A team of scientists, including EPFL, has developed a breakthrough device called SPOT-RVC that doctors could use to inject medicine into retinal veins with unprecedented accuracy. The device is originally a microscopic glass with a tiny fluidic channel no wider than a strand of hair as well as a sophisticated mechanism of flexible blades.
The SPOT-RVC device which stands for Safe Puncture Optimized Tool for Retinal Vein Cannulation is just 6cm in length and 1 mm in thickness. Scientists developed this device to inject medicine directly into a patient’s retinal veins – something that has never before been possible.
Professor Thomas J. Wolfensberger, the chief physician at Jules-Gonin Hospital, said, “We wanted to develop a surgical method for treating retinal vein occlusion, which occurs when the main vein carrying blood away from the eye is blocked. There is currently no way to treat this condition – we can only treat the resulting complications.”
“And those complications can be severe. When a blood clot blocks the retinal vein, this reduces the amount of oxygen carried to the retina and can trigger sudden vision loss. Over 16 million people around the world suffer from this condition, which mostly afflicts the elderly.”
Using the device, scientists could inject blood-clot-dissolving compounds directly into patients’ retinal veins safely, without damaging the surrounding tissue.
As veins are so small, it’s quite challenging to get the needle into the vein without over puncturing.

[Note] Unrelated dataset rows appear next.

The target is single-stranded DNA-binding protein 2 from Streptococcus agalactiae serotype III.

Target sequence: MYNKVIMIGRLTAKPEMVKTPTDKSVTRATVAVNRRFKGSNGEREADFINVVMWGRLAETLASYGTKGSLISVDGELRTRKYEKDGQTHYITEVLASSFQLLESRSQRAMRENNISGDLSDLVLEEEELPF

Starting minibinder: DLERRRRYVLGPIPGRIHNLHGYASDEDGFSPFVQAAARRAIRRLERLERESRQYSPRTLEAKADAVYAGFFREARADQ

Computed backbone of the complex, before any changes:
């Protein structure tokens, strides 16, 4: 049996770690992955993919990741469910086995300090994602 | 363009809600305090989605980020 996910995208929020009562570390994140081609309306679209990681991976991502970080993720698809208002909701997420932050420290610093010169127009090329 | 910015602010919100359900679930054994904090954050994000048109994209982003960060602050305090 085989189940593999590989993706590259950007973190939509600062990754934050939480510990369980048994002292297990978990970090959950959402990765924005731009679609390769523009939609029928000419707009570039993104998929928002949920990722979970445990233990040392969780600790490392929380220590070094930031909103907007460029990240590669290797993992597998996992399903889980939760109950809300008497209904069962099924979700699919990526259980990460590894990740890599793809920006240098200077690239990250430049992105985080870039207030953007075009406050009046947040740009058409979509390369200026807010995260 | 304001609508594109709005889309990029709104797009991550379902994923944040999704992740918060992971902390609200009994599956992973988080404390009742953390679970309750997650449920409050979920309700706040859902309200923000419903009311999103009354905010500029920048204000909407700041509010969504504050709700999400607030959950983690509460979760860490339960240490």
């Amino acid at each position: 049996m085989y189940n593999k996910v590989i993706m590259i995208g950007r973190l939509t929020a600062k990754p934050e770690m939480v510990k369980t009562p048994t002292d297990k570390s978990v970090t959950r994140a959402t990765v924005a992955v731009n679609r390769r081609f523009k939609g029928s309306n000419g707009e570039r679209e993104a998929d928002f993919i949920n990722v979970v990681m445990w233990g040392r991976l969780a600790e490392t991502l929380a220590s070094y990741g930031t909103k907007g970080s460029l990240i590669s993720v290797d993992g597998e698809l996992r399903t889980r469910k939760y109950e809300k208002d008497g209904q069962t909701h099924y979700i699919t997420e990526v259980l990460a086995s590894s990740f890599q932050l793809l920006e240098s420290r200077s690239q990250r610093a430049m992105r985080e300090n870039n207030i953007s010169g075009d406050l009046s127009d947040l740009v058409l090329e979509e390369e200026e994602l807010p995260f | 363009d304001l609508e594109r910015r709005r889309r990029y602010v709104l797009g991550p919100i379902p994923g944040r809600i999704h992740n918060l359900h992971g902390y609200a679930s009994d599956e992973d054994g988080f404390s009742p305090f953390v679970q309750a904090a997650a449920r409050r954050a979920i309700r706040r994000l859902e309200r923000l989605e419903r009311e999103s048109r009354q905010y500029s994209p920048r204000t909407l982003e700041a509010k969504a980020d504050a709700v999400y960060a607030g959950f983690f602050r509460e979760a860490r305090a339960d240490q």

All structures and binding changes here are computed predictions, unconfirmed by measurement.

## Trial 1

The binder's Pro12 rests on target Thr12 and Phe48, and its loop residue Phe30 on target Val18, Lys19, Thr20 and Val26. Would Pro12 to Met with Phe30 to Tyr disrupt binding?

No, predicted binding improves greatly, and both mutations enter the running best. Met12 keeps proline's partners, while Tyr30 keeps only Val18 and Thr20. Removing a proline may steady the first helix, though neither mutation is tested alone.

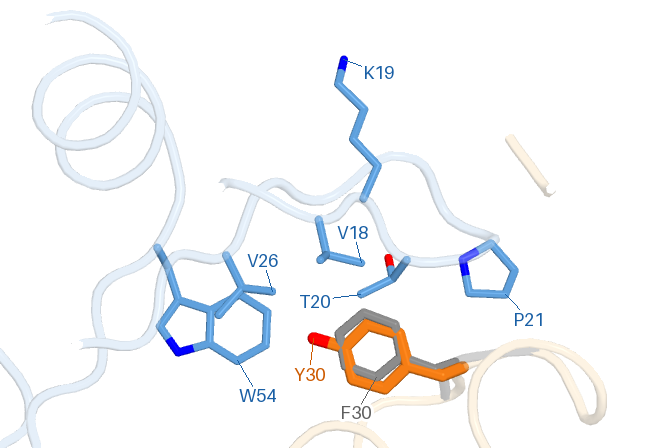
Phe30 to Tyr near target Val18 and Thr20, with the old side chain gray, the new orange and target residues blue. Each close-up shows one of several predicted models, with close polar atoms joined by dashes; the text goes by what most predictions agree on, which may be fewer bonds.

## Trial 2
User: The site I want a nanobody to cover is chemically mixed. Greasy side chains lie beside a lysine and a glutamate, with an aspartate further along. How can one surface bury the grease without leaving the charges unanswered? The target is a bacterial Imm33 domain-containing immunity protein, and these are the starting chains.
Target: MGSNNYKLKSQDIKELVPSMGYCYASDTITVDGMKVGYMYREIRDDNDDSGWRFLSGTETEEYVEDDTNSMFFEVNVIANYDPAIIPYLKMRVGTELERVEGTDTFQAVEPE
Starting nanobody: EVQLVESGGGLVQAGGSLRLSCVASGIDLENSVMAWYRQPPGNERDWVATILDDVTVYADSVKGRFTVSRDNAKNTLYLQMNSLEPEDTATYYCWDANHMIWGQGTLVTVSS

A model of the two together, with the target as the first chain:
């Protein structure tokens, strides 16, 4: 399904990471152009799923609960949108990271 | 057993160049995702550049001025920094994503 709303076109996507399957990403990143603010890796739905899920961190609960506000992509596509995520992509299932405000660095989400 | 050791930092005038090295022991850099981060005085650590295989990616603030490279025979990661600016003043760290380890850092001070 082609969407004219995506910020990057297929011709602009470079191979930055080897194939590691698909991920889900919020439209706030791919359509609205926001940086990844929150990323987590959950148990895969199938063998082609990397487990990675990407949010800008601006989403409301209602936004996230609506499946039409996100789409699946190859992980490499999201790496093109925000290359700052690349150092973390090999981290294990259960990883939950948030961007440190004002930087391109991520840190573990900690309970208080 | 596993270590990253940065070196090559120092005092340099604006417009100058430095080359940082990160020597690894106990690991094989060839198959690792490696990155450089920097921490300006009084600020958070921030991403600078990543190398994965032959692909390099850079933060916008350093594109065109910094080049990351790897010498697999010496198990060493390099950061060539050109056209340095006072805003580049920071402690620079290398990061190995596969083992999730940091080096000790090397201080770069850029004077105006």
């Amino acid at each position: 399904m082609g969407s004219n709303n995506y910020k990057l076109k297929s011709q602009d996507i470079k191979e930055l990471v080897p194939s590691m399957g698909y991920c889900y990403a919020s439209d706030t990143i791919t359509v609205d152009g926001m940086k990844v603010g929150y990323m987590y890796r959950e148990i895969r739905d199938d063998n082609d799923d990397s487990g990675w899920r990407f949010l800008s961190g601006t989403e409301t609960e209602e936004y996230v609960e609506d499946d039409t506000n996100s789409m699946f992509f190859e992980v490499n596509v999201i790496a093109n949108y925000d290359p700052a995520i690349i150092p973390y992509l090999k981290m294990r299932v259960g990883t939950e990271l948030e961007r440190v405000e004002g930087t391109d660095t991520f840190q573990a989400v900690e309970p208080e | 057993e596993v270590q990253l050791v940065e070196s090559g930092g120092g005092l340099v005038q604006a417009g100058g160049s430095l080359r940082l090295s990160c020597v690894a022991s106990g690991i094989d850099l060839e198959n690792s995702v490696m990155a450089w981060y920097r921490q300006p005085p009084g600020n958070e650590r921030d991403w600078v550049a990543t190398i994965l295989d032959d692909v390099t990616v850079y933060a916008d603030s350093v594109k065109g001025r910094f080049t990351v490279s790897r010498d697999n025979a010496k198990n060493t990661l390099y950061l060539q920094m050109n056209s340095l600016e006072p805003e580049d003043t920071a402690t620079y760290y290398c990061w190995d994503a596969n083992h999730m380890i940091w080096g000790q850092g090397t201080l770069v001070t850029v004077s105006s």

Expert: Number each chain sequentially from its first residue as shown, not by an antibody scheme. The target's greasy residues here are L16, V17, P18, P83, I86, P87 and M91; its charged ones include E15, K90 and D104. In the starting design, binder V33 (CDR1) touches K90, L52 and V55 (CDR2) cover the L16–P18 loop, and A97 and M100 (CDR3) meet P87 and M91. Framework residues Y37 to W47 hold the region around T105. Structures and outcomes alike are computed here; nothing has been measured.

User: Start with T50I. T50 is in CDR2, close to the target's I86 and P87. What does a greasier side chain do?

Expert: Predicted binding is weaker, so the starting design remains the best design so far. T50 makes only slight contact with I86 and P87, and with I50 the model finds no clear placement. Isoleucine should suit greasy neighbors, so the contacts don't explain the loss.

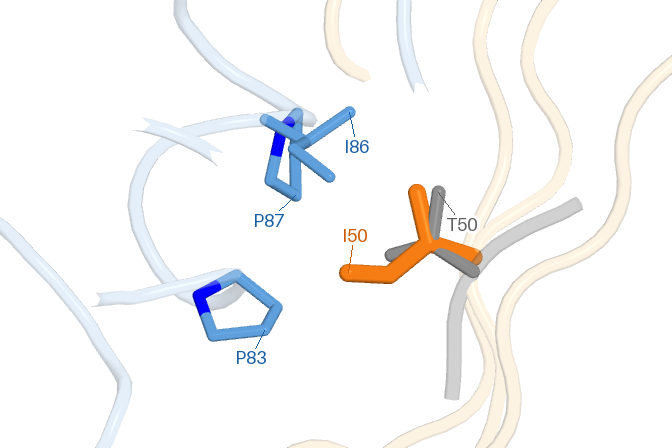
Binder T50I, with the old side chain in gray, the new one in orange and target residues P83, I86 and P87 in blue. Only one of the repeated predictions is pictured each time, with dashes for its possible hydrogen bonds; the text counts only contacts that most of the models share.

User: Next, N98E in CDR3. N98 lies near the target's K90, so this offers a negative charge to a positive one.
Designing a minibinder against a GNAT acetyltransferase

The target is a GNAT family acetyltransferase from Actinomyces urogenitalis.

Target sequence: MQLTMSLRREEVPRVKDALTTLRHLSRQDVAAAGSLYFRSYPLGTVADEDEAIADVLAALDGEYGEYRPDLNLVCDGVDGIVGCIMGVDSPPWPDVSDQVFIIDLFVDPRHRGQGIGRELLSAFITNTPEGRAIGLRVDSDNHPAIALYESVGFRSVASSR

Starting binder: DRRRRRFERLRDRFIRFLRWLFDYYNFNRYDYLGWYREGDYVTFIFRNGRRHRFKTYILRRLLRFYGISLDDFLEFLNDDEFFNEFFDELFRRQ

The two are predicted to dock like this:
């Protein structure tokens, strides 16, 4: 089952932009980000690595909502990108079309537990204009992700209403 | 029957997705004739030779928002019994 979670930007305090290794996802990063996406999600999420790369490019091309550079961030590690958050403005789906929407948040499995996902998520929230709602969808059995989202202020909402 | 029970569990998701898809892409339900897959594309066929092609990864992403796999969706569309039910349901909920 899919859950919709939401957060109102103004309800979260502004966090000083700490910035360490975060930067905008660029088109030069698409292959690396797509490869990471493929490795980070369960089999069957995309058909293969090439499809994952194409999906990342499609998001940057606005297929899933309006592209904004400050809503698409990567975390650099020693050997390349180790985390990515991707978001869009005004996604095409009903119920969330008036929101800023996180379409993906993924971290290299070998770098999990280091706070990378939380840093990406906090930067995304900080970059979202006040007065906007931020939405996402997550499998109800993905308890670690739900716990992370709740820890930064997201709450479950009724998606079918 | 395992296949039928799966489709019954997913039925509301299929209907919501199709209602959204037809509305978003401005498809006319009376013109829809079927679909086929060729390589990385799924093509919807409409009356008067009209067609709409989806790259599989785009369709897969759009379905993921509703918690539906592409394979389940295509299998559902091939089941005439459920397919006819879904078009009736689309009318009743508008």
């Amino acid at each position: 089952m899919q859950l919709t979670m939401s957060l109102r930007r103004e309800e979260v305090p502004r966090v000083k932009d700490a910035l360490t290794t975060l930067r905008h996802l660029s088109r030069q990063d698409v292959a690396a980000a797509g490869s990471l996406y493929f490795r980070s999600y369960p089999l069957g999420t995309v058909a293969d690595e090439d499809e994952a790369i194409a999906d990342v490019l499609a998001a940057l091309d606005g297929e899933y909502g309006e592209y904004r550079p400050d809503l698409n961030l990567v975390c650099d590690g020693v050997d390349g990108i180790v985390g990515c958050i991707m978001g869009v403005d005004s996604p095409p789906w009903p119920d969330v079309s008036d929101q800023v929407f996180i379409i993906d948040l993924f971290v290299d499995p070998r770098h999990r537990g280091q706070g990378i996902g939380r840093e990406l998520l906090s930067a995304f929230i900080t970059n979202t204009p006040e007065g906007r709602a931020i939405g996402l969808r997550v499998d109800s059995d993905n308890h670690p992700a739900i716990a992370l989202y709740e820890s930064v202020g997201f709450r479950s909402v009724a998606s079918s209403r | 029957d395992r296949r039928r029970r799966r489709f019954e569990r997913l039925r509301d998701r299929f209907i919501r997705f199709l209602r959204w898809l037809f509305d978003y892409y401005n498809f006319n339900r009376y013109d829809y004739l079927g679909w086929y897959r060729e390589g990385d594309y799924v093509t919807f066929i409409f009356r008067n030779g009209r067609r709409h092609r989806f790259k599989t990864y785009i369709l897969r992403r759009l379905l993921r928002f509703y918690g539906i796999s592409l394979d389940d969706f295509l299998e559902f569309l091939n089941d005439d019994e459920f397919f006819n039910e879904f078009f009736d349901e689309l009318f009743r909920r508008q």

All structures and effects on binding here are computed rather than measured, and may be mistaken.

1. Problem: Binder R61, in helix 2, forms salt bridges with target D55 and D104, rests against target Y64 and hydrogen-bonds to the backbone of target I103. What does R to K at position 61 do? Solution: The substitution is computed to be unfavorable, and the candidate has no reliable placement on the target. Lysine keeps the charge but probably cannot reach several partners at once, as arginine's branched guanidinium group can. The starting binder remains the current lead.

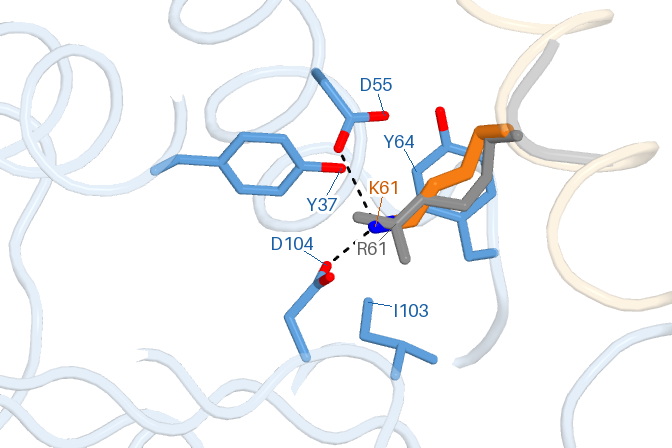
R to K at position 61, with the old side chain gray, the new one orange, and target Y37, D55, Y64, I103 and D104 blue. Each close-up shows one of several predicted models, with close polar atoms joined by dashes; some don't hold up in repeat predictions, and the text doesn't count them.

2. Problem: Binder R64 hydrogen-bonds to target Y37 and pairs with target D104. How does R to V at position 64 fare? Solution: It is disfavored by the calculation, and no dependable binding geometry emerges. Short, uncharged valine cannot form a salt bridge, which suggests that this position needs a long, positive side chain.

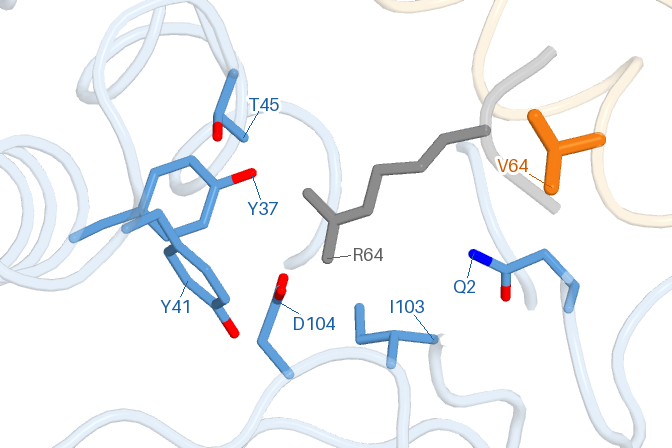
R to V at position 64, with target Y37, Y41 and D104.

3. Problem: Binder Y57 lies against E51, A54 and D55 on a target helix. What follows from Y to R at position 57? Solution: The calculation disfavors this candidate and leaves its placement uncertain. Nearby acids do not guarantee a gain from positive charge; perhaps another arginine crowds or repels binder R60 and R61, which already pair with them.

It’s like if you want to drill a hole into a plank of wood but doesn’t want the hole to go all the way through.
Dr. Charles Baur, a senior scientist at Instant-Lab, said, “We, therefore, drew on Instant-Lab’s expertise in flexible microstructures and multistable systems to engineering a microscopic device (< 1 mm in diameter) that can transition from one stable state to another very quickly – in around a millisecond – and a controlled manner. With our dynamic perforation mechanism that controls both the penetration force and direction of the needle, retinal veins don’t have time to deform. Also, the penetration force is independent of the force exerted by the surgeon’s hand, which limits the risk of over puncturing.”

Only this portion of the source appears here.